The emigration rate $m$ rises and then falls in origin income $y$ — an inverted-U life-cycle rather than a monotonic decline:
$$m = \alpha (w^* - w) - \beta\, c(y), \qquad c'(y) < 0$$where $w^* - w$ is the destination-minus-origin wage gap pulling people out and $c(y)$ is the financing cost of the passage, falling as origin income $y$ rises. At very low $y$ the cost term dominates and few can leave; as $y$ rises the constraint relaxes faster than the gap closes, so $m$ climbs; only once $w$ approaches $w^*$ does the gap collapse and $m$ fall.
You have to get rich enough to afford to leave before leaving gets easy. The very poorest village did not empty out; it could not pay for the tickets. Emigration surged once a place was poor-but-rising — income enough for the fare, reasons enough to use it — and then dried up only when wages at home finally caught up with wages abroad.
The migration decision is a labor-supply problem — the worker weighing the return to selling labor here against selling it there, net of the cost of moving. That apparatus, the modern labor-supply model the whole thread leans on, lives in Economics Ch.21 (Labor Economics); the population-and-human-capital channel that the inflow fed into the receiving economies is in Ch.13 (Growth Theory).

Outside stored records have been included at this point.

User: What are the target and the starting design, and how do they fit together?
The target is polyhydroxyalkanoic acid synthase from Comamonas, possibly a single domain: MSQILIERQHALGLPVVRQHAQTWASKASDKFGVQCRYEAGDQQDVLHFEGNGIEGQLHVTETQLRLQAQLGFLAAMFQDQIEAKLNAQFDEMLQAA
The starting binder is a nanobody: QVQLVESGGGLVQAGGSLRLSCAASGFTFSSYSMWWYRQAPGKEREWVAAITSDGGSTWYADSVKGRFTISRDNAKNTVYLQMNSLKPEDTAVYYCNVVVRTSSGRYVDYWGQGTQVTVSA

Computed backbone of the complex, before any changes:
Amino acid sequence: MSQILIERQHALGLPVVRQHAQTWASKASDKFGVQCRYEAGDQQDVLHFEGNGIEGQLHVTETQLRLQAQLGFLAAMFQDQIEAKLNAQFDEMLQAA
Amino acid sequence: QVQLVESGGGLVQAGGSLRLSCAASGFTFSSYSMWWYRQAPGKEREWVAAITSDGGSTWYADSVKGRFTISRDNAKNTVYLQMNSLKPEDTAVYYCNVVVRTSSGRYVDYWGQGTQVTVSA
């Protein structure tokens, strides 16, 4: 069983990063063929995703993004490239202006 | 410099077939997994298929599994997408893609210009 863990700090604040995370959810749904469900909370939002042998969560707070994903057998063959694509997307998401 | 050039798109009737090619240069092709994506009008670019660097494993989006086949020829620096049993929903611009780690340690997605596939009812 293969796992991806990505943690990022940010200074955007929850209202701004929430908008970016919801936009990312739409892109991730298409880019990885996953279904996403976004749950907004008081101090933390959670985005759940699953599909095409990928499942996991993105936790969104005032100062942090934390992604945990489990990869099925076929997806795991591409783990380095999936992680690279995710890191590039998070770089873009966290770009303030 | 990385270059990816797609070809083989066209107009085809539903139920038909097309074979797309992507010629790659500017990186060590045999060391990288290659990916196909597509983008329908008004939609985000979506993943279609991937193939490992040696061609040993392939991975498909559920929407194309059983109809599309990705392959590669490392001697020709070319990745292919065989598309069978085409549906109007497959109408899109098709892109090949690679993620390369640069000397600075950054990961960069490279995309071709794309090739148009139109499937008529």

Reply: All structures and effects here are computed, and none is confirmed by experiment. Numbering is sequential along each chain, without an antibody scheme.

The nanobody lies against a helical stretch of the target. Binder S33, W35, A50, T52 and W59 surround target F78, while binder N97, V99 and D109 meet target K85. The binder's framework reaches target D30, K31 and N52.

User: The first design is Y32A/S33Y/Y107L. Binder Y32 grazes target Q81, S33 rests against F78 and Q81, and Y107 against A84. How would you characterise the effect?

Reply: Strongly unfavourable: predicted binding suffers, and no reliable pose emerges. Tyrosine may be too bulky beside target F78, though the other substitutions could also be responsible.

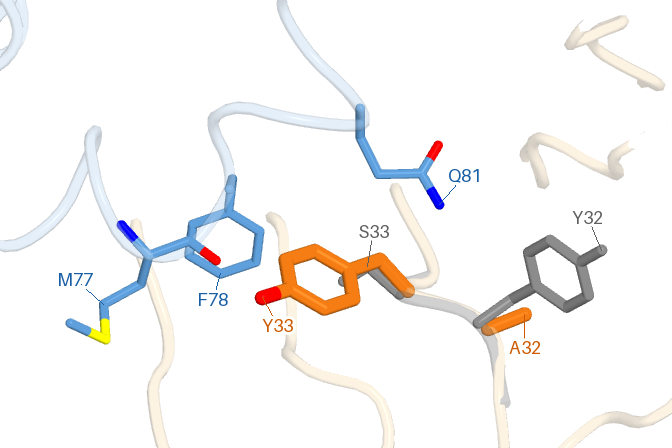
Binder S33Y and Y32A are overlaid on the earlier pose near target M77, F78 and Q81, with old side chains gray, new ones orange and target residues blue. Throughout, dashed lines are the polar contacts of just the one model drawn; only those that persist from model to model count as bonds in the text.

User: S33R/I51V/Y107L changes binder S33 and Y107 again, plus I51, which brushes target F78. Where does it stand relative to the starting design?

Take the era’s own understanding of the wave at its strongest, because the people living through it were not confused about what they were seeing. To a nineteenth-century European observer, emigration was a safety valve. The Continent had a Malthusian problem — too many people on too little land, agrarian distress sharpening into famine in Ireland in the 1840s and into chronic rural misery across southern Italy and the Habsburg lands. The New World had the opposite problem: endless land, a labor-hungry frontier, settler economies that could absorb workers as fast as ships could carry them. Emigration was the mechanism that married the two. It drained the demographic pressure that might otherwise have erupted into revolution, and it peopled the Americas, Argentina, and Australia with the labor that built them. The contemporaries who called it a safety valve were right.
And the push and the pull were both real. The push: the failed harvest, the partible inheritance that left each son a sliver of land, the conscription notice, the pogrom. The pull: cheap or free land under the Homestead Act, factory wages in Pennsylvania and Sao Paulo, the cousin’s letter describing meat on the table every day. Argentina took in roughly four million European immigrants between 1880 and 1913, the second-largest absolute inflow on earth after the United States; Italian and Spanish workers built the industrial base of Sao Paulo and the wheat economy of the pampas. Economic History Ch.10 (Imperialism and Colonial Economies) carries this record — the Latin American export economies and the settler-colonial path — alongside the other half of the era’s labor reorganization, the indentured Indian and Chinese workers moved across the British and French empires. The wave was a coherent labor-market phenomenon, legible to the people inside it, not a chaotic deluge.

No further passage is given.